Minister of forest, horticulture, soil conservation and the department of municipal administration, housing & urban development Government of Manipur
- In office 2007–2020
- Constituency: Andro
- In office 2017–2020

Personal details
- Party: Bharatiya Janata Party (2020-present)
- Other political affiliations: Nationalist Congress Party Indian National Congress (2002-2007,2017-2020 ) Manipur People's Party (2002-2007) All India Trinamool Congress (2012-2017)

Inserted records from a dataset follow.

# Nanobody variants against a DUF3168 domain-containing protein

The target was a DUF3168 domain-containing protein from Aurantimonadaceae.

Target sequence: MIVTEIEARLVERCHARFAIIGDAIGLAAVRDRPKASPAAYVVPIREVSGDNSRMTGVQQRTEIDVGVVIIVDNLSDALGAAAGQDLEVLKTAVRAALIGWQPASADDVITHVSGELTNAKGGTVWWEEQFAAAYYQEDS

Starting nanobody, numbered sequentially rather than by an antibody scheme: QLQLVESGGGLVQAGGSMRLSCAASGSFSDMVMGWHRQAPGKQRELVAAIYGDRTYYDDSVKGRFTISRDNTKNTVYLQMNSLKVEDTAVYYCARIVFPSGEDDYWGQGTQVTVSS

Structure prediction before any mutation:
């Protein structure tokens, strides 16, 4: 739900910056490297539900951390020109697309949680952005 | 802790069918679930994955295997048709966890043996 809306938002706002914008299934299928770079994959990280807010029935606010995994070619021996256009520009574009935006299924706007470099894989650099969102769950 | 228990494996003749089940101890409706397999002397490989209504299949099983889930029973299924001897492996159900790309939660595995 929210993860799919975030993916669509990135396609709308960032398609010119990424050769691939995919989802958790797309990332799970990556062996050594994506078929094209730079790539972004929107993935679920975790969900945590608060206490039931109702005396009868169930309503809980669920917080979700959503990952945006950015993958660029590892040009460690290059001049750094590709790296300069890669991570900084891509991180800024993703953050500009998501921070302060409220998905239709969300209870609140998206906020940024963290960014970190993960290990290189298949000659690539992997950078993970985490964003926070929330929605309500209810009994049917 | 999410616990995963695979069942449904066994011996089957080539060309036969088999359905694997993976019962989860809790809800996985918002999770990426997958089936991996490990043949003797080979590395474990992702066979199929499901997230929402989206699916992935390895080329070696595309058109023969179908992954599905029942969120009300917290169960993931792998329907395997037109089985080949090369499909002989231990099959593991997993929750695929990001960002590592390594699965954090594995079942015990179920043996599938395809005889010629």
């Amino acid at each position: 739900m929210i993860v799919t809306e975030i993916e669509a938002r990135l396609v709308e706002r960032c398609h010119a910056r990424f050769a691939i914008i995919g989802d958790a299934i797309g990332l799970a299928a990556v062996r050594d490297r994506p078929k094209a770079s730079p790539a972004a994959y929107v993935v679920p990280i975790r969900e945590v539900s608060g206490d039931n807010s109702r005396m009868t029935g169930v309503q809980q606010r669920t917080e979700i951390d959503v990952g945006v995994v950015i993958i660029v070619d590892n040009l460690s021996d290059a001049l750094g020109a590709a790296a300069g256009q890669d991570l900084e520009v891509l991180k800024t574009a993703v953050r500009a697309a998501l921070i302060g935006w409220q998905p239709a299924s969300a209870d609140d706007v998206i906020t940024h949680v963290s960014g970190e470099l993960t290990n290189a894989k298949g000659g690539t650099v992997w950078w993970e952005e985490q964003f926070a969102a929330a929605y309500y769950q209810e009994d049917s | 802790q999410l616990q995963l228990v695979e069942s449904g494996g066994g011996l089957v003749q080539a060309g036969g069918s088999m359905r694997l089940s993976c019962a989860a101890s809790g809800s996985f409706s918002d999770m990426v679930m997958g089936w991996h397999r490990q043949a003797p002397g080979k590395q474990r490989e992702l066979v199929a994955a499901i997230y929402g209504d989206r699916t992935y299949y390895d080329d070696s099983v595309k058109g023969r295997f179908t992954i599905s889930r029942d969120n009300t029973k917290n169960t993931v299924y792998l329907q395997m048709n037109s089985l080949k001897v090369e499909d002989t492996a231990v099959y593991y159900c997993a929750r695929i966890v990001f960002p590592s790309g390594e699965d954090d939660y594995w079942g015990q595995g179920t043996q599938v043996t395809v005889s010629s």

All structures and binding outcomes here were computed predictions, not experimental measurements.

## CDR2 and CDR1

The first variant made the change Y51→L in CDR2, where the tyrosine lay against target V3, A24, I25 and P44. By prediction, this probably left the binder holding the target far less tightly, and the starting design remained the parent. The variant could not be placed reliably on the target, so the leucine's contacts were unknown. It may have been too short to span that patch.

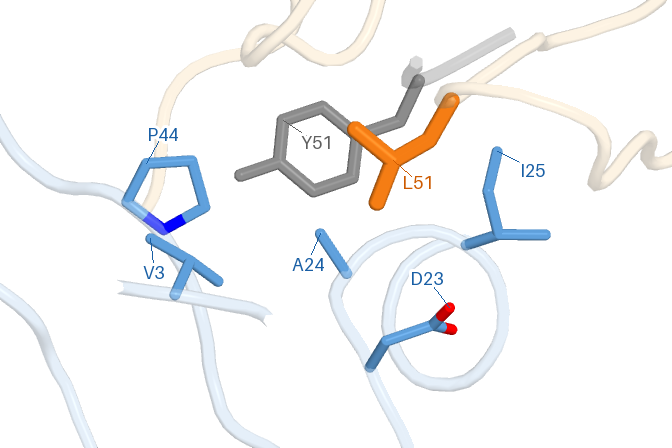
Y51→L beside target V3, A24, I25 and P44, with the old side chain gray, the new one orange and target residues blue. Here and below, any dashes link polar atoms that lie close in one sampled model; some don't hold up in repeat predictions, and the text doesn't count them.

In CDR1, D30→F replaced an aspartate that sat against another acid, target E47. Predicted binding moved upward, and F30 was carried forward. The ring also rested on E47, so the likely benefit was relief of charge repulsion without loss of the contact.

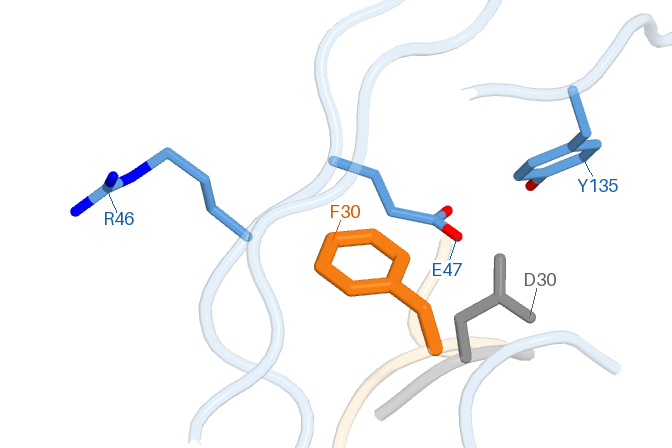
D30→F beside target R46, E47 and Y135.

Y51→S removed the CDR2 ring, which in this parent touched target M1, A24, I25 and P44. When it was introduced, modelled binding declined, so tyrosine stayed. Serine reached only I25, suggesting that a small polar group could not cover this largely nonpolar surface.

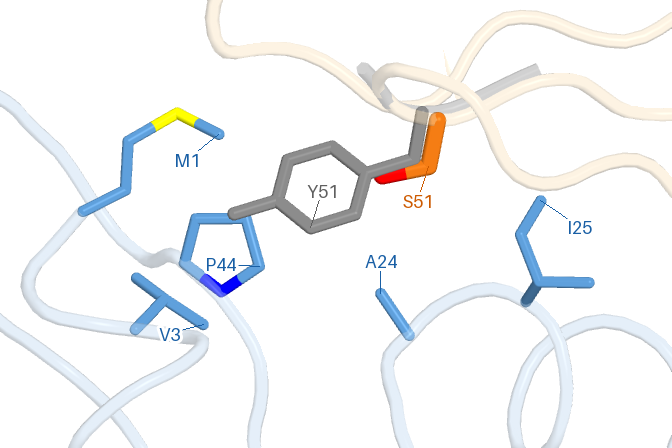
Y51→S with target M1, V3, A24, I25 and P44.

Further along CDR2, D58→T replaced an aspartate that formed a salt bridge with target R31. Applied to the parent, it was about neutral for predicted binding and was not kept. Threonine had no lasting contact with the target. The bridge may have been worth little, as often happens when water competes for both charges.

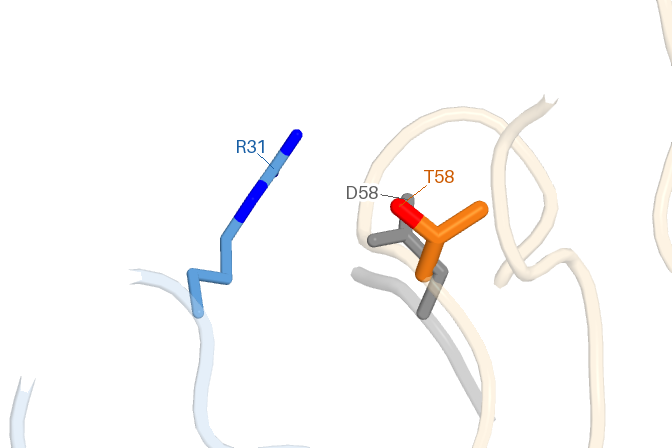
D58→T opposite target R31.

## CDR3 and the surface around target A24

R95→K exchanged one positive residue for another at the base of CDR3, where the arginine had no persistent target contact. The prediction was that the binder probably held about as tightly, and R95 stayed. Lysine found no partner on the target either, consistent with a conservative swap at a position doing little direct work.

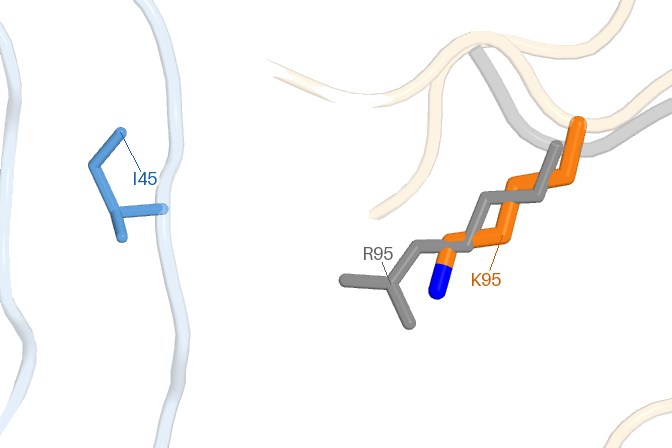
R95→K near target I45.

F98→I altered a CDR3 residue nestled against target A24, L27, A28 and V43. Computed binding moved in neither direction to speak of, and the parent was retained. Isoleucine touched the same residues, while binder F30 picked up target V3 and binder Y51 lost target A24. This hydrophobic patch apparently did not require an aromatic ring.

= Thounaojam Shyamkumar Singh =

Indian politician

Thounaojam Shyamkumar Singh is a politician from Manipur, India. He was minister of forest, horticulture, soil conservation and the department of municipal administration, housing & urban development (2017-2020) in the Biren Singh-led coalition government.

== Career ==

In 2002, he contested the Manipur Legislative Assembly election as the Indian National Congress candidate in the Andro constituency, finishing third with 4,513 votes.

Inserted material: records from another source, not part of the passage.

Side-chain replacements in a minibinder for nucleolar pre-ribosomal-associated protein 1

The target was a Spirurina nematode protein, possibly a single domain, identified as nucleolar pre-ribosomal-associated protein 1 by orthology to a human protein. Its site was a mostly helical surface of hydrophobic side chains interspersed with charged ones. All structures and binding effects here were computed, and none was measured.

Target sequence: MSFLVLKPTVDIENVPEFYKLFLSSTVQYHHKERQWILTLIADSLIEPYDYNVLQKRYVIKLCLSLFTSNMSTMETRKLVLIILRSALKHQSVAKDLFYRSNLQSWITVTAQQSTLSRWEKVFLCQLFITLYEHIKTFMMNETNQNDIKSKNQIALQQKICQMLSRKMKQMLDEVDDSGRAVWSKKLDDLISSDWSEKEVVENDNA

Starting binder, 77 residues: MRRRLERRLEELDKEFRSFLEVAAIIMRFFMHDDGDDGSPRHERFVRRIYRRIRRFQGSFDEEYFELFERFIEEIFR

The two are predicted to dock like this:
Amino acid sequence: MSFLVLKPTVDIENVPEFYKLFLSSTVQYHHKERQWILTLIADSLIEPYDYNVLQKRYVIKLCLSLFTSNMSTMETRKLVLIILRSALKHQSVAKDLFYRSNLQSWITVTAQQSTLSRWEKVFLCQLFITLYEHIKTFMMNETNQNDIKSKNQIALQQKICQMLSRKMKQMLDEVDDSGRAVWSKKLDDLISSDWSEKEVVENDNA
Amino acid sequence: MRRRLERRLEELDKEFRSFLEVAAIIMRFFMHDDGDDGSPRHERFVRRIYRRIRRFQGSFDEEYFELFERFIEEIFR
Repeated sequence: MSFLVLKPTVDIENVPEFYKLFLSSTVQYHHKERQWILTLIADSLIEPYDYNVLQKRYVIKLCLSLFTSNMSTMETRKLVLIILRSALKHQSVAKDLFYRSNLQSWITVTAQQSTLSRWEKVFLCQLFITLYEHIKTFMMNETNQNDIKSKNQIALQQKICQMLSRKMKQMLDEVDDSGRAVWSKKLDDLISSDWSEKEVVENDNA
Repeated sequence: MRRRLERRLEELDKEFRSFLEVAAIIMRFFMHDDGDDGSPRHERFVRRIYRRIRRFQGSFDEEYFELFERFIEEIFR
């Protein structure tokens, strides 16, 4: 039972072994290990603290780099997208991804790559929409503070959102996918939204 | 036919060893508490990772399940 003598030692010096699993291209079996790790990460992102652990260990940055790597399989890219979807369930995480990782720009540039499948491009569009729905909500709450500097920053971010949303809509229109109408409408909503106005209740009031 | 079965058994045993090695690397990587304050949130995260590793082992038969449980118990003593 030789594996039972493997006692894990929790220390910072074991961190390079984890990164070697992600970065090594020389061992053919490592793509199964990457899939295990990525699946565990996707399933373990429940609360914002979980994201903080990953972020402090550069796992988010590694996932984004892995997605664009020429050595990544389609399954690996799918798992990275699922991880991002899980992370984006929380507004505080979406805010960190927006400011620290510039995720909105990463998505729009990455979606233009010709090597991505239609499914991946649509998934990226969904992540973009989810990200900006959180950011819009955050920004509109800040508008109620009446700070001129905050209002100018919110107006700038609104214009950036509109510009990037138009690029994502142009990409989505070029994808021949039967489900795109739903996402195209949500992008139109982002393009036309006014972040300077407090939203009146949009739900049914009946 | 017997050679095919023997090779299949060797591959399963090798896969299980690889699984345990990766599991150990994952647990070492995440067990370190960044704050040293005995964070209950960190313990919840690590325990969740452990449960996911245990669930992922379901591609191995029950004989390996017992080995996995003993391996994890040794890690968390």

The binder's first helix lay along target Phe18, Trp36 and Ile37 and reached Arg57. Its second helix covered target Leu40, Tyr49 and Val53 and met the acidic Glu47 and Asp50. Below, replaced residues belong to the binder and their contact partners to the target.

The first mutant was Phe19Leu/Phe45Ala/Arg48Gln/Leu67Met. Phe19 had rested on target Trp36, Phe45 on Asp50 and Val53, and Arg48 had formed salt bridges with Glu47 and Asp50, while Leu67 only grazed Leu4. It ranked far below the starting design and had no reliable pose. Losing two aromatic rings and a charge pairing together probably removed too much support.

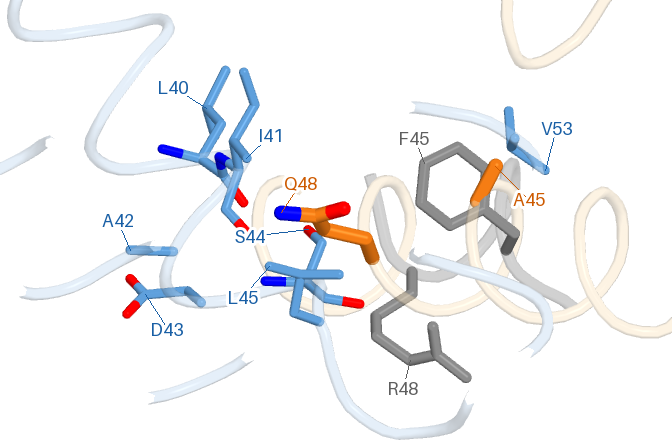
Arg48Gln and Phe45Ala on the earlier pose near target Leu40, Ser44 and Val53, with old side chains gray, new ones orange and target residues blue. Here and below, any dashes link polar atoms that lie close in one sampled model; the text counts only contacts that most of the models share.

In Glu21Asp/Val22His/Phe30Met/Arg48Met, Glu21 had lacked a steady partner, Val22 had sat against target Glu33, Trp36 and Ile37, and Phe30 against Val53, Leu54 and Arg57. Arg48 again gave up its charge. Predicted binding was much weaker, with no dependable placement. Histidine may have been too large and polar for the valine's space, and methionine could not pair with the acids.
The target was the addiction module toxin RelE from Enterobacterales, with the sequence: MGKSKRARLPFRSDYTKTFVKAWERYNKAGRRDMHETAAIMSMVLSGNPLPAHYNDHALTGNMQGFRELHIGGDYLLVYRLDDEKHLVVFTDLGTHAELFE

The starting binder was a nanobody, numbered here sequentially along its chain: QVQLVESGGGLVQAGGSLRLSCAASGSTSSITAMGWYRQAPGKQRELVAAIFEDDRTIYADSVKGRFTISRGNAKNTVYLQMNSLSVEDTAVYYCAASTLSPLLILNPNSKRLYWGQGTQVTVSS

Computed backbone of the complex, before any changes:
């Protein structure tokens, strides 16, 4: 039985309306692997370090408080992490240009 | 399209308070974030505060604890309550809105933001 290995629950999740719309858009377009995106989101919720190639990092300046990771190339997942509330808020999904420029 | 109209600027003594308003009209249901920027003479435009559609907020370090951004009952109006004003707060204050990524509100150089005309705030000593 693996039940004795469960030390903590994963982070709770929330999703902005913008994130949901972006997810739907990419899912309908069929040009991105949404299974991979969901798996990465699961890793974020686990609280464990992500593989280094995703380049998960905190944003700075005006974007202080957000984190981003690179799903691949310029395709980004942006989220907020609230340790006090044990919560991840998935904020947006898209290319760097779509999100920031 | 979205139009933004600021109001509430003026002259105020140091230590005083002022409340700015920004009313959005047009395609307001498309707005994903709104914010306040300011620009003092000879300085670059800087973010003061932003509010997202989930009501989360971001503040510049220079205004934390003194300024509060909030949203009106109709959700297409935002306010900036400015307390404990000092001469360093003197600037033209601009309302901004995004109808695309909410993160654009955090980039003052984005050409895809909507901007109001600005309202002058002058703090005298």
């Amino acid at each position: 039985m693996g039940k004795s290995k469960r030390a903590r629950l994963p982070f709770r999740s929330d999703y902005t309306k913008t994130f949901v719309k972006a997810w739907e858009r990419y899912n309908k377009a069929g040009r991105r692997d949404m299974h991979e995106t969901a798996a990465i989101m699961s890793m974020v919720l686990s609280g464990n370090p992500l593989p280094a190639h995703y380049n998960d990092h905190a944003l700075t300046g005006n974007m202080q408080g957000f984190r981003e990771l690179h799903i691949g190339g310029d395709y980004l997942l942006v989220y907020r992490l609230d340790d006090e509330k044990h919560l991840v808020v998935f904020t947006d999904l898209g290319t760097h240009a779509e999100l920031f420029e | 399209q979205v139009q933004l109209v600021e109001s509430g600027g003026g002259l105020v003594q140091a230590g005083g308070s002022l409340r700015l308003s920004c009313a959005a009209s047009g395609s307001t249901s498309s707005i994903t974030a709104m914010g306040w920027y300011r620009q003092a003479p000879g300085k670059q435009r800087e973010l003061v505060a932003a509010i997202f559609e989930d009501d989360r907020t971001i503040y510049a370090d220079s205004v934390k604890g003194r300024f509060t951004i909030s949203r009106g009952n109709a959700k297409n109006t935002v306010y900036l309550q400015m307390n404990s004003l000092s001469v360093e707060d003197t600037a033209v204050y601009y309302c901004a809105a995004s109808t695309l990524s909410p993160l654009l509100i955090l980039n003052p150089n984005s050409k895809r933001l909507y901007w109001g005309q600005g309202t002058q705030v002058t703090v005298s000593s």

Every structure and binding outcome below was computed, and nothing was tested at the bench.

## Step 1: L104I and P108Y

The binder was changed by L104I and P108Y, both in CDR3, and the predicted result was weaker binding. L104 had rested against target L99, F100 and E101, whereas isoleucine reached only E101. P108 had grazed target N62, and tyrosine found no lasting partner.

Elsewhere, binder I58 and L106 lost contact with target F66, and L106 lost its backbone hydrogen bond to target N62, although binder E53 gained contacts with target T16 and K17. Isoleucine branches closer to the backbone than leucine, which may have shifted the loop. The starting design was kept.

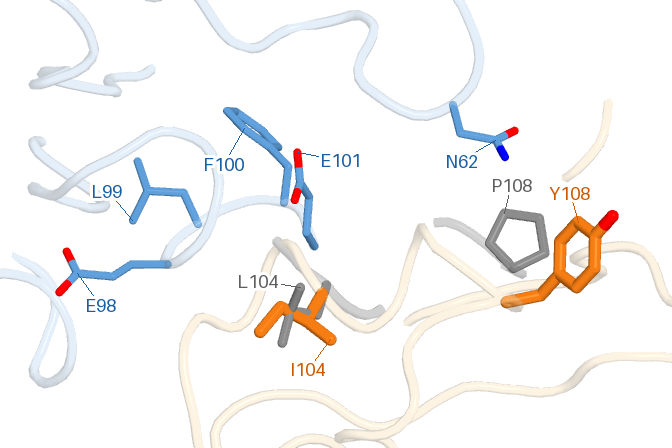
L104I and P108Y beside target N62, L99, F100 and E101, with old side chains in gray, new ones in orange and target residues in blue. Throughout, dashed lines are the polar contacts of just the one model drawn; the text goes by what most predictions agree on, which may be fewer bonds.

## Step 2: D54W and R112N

In 2007 he was elected to the Legislative Assembly as the Manipur People's Party candidate in the Andro constituency. Notably, he contested the elections whilst being in jail. He had been arrested in October 2006 at Indira Gandhi International Airport, Delhi, and was accused of being a member of Kanglei Yawol Kanna Lup and working as a liaison between KYKL and the United National Liberation Front.

In August 2007, he was elected Deputy Speaker of the Manipur Legislative Assembly.

In January 2017, Khoirom Ranjeet, the leader of the banned Kangleipak Communist Party, Poirei Meiti who had been recently arrested for an extortion and kidnapping ring, was revealed to have links to Shayamkumar. One of the MLA's aides was said to have run the ring on behalf of Ranjeet, who is suspected of being involved in 11 different attacks on restaurants and hospitals in Manipur.

In 2017, he joined Bharatiya Janata Party and was made Minister of forest, horticulture, soil conservation and the department of municipal administration, housing & urban development in the Biren Singh-led coalition government.

In March 2020, Shyamkumar was disqualified as a legislator from the Manipur Legislative Assembly on the grounds of defection under the 10th schedule of the Constitution. A disqualification case against Shyamkumar was registered by 15 Indian National Congress MLAs, including T. N. Haokip, Md Fazur Rahim and K. Meghachandra. Shyamkumar had been elected on an Indian National Congress ticket but had switched his allegiance to the Bharatiya Janata Party soon after.

He was re-elected in 2022 as a BJP candidate from Andro.